Dhe share price of Deutsche Bank recovered by 6.5 percent on Monday. Nevertheless, the drop of 8.5 percent on Friday was not entirely made up for. The nervousness of the market is also reflected in the continued high risk premium of 1.9 percentage points for credit default swaps (CDS). Securing a claim of EUR 1 million costs investors an annual premium of EUR 19,500 for Deutsche Bank, while it would require EUR 9,886 for the American JP Morgan and EUR 7,263 for the French BNP Paribas.

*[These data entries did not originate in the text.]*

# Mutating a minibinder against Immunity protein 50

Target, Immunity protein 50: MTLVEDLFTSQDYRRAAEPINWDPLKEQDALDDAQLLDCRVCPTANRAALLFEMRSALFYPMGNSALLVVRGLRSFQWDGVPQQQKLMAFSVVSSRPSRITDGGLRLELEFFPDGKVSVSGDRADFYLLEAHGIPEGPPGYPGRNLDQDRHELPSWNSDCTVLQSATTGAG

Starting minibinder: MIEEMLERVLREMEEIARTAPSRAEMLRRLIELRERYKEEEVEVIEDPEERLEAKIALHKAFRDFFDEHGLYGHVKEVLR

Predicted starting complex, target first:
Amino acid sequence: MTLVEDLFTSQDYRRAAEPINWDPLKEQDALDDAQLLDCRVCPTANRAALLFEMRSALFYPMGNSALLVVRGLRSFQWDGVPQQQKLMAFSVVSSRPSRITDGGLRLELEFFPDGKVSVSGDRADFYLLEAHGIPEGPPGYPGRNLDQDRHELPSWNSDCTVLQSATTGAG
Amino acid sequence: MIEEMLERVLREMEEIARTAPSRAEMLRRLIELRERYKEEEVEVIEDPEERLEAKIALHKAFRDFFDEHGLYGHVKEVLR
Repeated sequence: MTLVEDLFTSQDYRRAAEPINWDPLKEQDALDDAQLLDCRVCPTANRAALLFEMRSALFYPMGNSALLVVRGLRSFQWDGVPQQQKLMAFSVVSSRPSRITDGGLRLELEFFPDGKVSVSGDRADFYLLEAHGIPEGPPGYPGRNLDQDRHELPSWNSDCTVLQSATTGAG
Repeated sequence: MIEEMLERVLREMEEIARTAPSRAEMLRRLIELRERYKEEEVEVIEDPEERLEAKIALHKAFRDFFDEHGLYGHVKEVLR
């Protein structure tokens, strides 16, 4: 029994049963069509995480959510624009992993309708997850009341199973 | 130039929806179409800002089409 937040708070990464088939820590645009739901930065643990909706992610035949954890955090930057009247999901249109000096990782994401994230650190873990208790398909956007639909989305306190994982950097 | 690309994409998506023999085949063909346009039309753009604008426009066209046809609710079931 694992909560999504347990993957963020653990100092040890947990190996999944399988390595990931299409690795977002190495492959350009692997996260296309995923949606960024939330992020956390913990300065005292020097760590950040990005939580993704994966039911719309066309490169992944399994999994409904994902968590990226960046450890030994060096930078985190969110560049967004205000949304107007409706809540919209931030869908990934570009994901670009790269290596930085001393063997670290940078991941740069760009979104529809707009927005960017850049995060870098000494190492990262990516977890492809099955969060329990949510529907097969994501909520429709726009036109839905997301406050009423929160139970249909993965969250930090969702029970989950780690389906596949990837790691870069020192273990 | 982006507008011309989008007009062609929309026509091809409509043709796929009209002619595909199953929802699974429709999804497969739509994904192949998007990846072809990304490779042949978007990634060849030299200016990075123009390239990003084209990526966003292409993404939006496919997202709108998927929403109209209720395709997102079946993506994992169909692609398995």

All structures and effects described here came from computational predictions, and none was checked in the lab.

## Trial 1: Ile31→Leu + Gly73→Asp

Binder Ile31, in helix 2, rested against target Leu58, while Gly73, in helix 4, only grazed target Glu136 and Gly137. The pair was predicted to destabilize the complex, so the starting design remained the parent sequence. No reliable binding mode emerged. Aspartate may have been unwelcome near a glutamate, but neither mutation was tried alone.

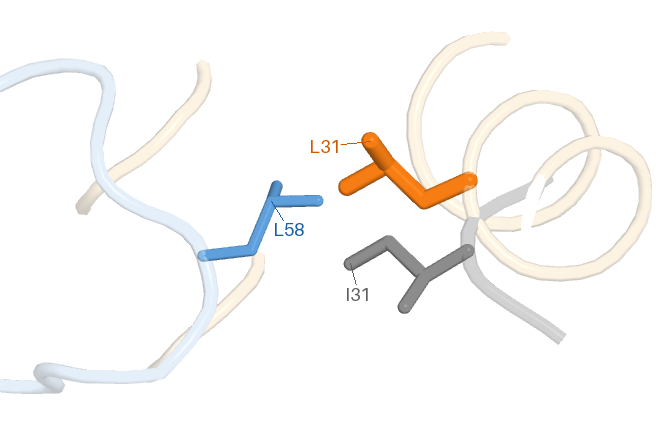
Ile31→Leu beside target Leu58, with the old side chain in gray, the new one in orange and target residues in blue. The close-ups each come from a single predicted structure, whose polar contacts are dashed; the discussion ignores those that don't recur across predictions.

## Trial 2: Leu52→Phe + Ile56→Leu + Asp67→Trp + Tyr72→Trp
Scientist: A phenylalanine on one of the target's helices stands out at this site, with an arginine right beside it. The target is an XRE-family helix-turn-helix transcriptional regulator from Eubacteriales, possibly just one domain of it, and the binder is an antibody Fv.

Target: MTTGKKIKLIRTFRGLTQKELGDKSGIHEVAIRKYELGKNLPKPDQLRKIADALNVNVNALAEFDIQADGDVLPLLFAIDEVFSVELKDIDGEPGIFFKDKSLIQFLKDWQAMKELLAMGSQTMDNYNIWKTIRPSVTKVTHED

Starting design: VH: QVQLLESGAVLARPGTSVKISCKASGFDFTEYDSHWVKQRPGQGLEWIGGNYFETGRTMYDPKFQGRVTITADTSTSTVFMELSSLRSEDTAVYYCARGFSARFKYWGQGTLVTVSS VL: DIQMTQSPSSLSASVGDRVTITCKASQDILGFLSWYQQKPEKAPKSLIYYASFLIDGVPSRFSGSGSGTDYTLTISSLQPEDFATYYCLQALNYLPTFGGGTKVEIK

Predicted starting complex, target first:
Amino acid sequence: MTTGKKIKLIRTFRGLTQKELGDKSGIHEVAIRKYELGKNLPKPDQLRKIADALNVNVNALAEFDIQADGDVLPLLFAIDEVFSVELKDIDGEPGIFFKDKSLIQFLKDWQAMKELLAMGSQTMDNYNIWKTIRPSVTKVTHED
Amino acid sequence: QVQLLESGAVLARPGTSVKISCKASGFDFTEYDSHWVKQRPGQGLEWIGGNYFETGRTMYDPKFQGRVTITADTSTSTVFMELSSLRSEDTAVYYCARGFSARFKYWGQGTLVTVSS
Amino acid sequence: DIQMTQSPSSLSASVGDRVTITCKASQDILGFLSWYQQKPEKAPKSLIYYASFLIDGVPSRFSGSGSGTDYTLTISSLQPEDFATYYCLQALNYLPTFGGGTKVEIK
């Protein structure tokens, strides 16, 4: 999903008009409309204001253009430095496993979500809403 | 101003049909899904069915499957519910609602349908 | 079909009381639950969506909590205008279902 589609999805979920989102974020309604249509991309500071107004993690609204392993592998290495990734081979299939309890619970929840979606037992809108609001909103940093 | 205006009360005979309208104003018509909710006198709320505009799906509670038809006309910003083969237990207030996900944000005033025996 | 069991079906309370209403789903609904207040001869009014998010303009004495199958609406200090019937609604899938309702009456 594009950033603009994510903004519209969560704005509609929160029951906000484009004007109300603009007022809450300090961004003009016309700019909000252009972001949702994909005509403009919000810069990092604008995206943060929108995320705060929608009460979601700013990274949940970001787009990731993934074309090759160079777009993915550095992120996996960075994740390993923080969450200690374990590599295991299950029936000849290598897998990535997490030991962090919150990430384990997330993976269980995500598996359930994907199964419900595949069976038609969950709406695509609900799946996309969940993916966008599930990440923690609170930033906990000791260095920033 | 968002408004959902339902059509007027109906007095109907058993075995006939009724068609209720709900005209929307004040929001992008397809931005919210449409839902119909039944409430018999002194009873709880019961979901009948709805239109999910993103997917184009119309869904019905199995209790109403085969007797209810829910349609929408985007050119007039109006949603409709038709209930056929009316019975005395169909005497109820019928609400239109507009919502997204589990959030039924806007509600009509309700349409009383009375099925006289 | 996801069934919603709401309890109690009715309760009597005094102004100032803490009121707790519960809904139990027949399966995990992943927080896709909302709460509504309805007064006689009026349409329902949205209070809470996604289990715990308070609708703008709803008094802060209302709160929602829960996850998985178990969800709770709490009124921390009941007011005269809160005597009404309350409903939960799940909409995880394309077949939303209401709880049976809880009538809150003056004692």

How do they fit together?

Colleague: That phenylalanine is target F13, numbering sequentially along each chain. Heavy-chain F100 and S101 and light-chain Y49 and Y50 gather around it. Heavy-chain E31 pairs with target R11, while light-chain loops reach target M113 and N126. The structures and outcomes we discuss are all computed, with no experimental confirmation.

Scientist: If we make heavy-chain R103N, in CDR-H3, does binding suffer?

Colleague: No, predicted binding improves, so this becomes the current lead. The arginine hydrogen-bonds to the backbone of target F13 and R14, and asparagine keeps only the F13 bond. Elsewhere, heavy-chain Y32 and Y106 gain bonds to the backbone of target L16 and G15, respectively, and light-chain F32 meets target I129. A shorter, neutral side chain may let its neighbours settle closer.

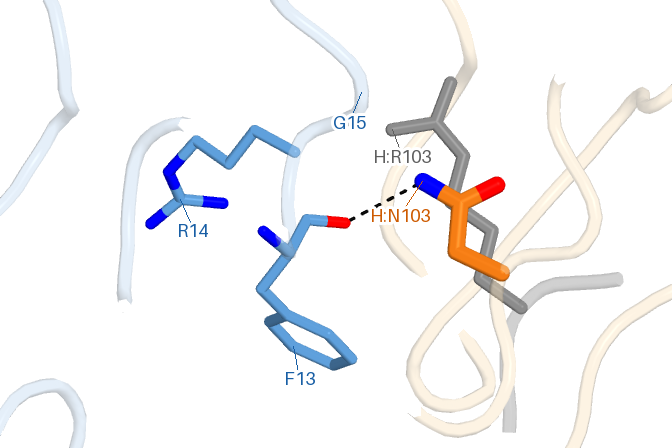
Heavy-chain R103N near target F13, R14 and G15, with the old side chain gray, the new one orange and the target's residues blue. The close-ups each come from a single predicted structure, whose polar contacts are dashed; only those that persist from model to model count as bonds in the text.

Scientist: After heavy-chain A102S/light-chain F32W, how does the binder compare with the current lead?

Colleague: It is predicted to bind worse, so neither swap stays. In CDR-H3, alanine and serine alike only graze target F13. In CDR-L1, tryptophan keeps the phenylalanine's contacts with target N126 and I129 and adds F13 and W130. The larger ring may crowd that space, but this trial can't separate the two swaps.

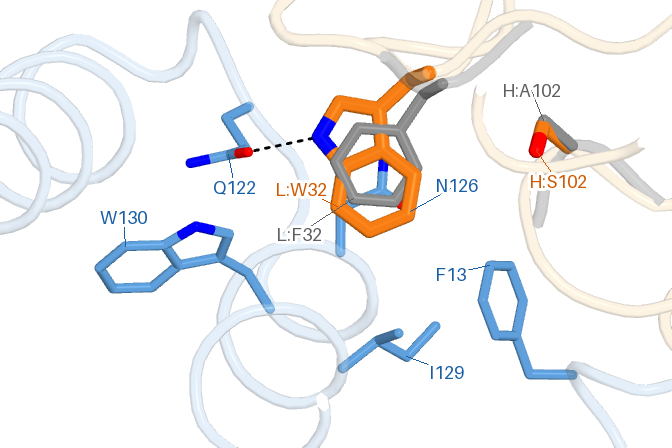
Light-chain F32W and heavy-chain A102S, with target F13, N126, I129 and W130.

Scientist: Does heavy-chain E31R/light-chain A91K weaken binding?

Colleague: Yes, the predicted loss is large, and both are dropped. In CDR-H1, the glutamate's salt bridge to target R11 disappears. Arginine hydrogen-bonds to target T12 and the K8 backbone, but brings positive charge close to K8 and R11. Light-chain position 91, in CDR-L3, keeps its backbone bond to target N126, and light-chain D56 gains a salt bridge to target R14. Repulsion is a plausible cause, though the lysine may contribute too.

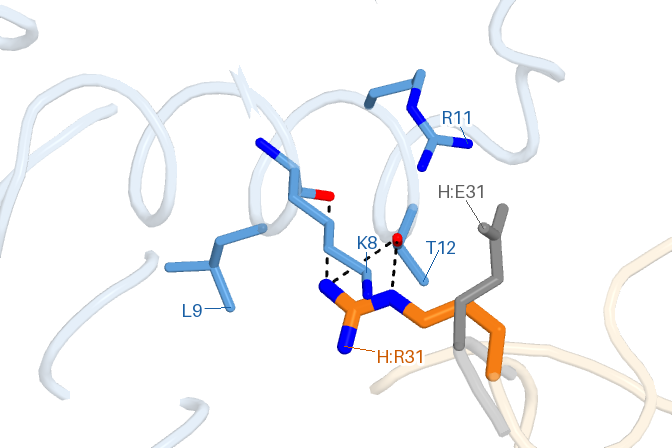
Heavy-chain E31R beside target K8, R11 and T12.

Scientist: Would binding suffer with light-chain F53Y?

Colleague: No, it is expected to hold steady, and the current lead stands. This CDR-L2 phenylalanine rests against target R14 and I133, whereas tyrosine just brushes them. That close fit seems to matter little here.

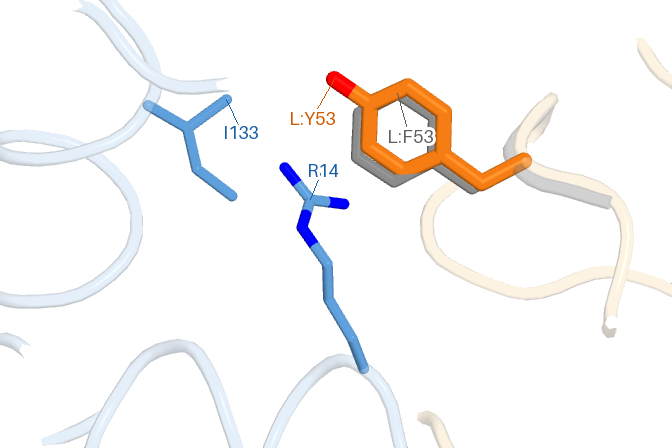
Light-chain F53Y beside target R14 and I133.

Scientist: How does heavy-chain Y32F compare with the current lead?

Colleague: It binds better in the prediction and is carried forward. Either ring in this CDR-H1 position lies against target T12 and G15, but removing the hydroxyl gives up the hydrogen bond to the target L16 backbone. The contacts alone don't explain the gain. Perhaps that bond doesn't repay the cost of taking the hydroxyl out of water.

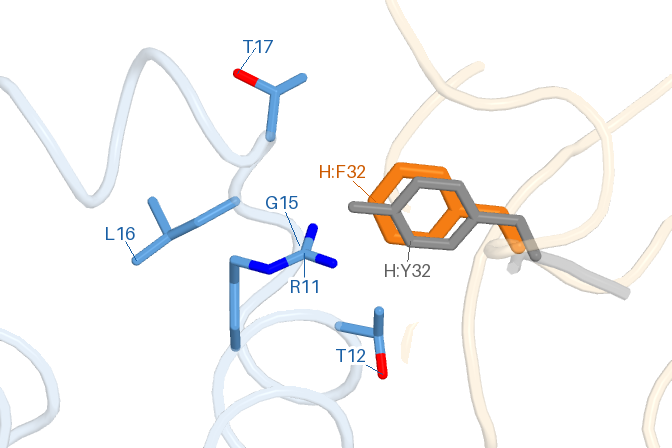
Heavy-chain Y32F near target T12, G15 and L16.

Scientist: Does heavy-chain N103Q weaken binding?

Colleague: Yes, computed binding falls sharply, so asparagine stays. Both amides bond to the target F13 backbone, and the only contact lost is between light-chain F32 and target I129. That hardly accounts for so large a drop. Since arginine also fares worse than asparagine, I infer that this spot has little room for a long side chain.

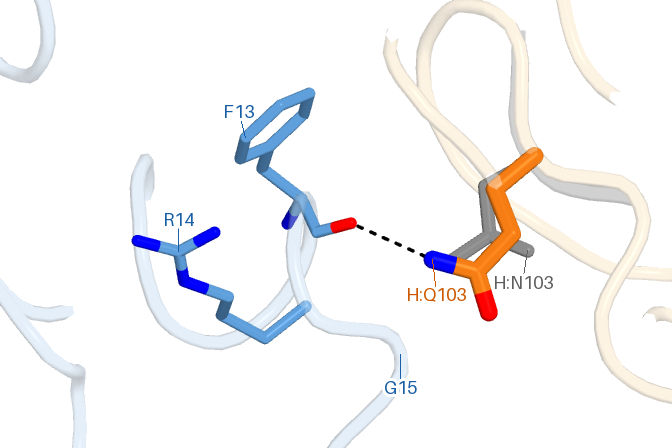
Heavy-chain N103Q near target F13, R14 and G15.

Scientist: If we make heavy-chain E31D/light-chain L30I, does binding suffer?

Even if the risk premium has fallen sharply compared to the 2.27 percentage points reached on Friday, it remains the highest for a major European bank. This means that financing transactions with Deutsche Bank are significantly more expensive than with competitors, which cannot please the CEO Christian Sewing. In order to quickly catch up with the competition again, the public support of Federal Chancellor Olaf Scholz should not be enough. He had said on Friday that Deutsche Bank was very profitable.
Negative headlines as a risk
Sewing received support from several analysts on Monday. Nicolas Payen from Kepler Cheuvreux, for example, attested to very solid fundamental data for Germany’s largest bank. “Deutsche Bank is not the weak link in the European banking landscape,” he stressed. Roland Pfänder, analyst at Oddo BHF, referred to the realignment of the business model combined with a reduction in risk. In his view, this enables the institute to be less volatile and at the same time more profitable.
Citigroup analyst Andrew Coombs rated Deutsche Bank’s price development as “irrational”. For him there is also no reasonable explanation for the increased CDS risk premium. In this market, prices tended to be more volatile, Coombs recalled. Nevertheless, he sees a high risk for customer and investor sentiment in negative headlines, as was recently the case with the major Swiss bank Credit Suisse.
Stuart Graham, an analyst at British research firm Autonomous, had already confirmed on Friday that Deutsche Bank would not be the next Credit Suisse. As this newspaper reported, he classifies the credit risks in American commercial real estate as bearable. Citigroup analyst Coombs cannot see any greater danger here either.
The recently very strong price fluctuations of the Deutsche Bank share are also due to the increased bets by hedge funds on price losses. The news agency Bloomberg, based on statistics from the data provider IHS Markit, reported that short positions at Deutsche Bank reached 2.6 percent of the outstanding shares last week, the highest level since mid-2022. In February it was less than 1 percent.
With short sales, speculatively oriented investors are betting on price losses. This can be done through stock lending transactions: the stocks are sold in the expectation that they will be returned to the original owner at a later date and at a lower price. The difference between the sell price and the lower price at the time the loan is terminated is then the profit. At Deutsche Bank, according to the financial data provider Ortex, the calculation worked: the short sellers had made a profit of around 100 million dollars in the past two weeks.
The fact that Deutsche Bank quickly becomes a target of attack in times of great nervousness in the banking sector is thanks to its difficult past after the financial crisis. Scandals, legal disputes and fines running into the billions had plunged the institute into the worst crisis of its existence. Only the realignment initiated by Sewing in the summer of 2019 has borne fruit: last year, the bank achieved the highest result in 15 years with a net profit of 5 billion euros.
Other bank shares were also able to recover on Monday from the price losses of the past few weeks. The Commerzbank course increased by 4.2 percent. The European Stoxx banking index rose by 1.4 percent. The news that the US bank First Citizens is taking over all deposits and loans from the collapsed Silicon Valley Bank (SVB) caused confidence. The SVB imbalance had triggered the bank quake on the stock exchanges a good two weeks ago.